Problem details => Review the listing and copy each line that holds the word "reads".

The data =>

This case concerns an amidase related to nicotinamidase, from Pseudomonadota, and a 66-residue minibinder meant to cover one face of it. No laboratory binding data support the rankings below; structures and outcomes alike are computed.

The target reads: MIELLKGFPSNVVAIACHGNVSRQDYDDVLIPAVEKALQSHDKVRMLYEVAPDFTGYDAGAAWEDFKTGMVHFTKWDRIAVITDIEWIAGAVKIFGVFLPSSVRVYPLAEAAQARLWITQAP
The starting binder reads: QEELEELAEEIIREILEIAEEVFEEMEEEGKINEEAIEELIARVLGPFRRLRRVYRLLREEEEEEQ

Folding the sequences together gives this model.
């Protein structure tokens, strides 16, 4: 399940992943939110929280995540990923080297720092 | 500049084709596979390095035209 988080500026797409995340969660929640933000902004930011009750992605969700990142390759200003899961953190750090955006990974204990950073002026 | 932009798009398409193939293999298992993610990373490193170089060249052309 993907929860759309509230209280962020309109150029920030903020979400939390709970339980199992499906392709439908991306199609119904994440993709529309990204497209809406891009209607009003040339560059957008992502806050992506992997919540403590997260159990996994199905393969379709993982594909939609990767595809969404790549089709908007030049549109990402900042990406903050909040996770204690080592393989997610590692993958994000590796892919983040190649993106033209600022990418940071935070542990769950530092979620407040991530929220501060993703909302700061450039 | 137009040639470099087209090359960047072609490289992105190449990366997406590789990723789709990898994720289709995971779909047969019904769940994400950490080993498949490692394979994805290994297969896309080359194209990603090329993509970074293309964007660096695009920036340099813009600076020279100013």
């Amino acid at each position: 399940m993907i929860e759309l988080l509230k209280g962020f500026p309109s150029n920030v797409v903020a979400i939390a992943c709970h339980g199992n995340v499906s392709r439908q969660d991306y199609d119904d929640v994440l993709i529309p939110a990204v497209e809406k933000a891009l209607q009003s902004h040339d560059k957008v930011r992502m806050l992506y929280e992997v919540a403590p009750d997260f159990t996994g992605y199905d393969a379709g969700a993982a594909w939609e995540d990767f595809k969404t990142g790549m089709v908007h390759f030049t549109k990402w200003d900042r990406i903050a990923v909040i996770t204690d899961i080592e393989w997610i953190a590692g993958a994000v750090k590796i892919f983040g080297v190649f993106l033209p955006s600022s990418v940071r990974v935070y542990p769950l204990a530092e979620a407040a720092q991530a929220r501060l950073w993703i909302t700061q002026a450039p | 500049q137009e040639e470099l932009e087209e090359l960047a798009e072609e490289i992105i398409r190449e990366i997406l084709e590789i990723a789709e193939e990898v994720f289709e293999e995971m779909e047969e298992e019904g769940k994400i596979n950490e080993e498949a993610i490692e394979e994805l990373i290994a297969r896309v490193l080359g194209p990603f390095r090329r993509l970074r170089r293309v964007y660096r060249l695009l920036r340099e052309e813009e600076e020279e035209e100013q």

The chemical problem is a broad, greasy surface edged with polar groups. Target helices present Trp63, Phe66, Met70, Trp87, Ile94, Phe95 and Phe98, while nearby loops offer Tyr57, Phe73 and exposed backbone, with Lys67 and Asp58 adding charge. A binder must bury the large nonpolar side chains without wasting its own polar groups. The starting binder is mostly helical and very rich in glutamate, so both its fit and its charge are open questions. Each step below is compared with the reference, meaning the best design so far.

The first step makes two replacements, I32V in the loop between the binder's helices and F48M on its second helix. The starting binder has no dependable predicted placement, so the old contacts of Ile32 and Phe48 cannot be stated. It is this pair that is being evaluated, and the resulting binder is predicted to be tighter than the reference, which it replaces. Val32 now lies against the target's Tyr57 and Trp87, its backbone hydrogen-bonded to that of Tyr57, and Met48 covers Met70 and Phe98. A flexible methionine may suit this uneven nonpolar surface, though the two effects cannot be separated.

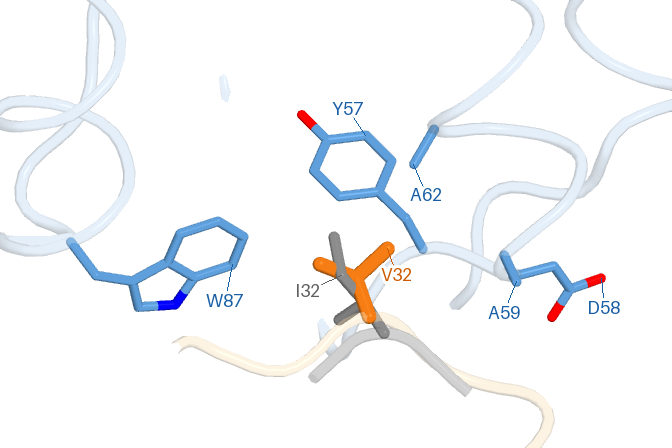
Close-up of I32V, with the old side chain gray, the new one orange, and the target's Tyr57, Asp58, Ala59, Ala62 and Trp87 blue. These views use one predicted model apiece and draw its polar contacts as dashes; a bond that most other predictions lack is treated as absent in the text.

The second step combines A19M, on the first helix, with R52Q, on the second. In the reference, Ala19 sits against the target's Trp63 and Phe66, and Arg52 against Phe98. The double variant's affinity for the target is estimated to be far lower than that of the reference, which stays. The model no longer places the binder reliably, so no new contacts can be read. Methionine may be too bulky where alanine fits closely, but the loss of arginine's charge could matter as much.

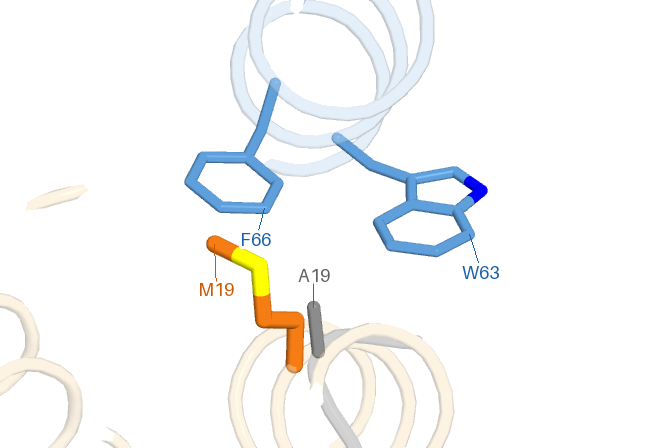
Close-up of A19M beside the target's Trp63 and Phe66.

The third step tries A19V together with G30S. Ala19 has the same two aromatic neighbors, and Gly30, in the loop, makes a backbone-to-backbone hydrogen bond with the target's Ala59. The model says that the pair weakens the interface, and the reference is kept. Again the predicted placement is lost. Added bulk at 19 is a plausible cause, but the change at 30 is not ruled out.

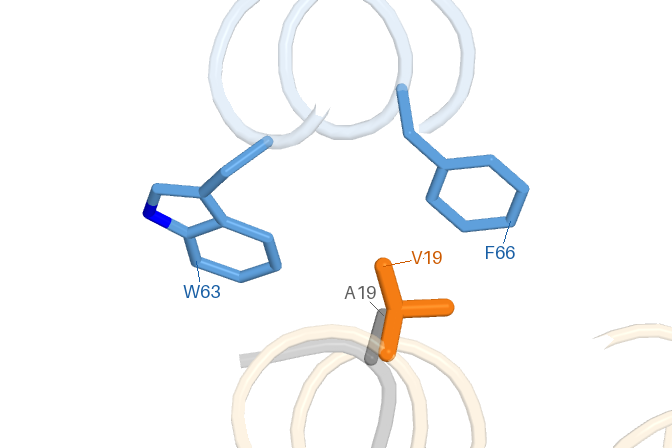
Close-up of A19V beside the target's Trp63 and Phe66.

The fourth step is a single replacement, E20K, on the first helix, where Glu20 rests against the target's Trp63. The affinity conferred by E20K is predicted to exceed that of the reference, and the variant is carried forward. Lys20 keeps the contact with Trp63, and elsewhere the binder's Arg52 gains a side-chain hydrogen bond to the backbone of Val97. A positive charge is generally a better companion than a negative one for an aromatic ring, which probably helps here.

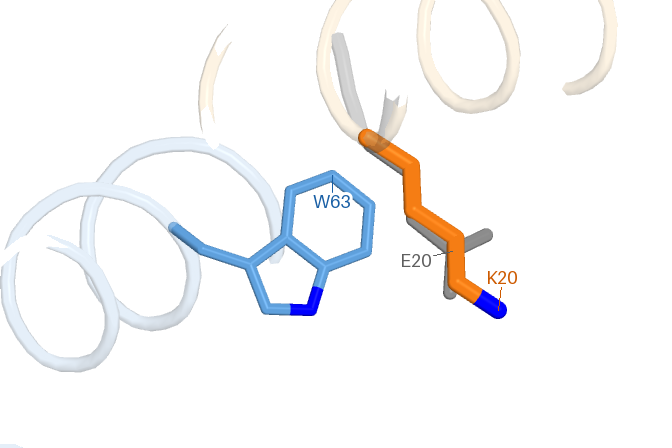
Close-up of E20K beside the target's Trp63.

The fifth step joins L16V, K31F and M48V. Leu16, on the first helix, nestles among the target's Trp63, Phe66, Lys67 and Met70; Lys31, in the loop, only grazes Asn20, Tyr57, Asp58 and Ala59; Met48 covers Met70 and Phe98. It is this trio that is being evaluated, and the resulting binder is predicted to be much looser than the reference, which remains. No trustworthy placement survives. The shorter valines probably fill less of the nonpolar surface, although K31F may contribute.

Solution to the exercise =>
The target reads: MIELLKGFPSNVVAIACHGNVSRQDYDDVLIPAVEKALQSHDKVRMLYEVAPDFTGYDAGAAWEDFKTGMVHFTKWDRIAVITDIEWIAGAVKIFGVFLPSSVRVYPLAEAAQARLWITQAP
The starting binder reads: QEELEELAEEIIREILEIAEEVFEEMEEEGKINEEAIEELIARVLGPFRRLRRVYRLLREEEEEEQ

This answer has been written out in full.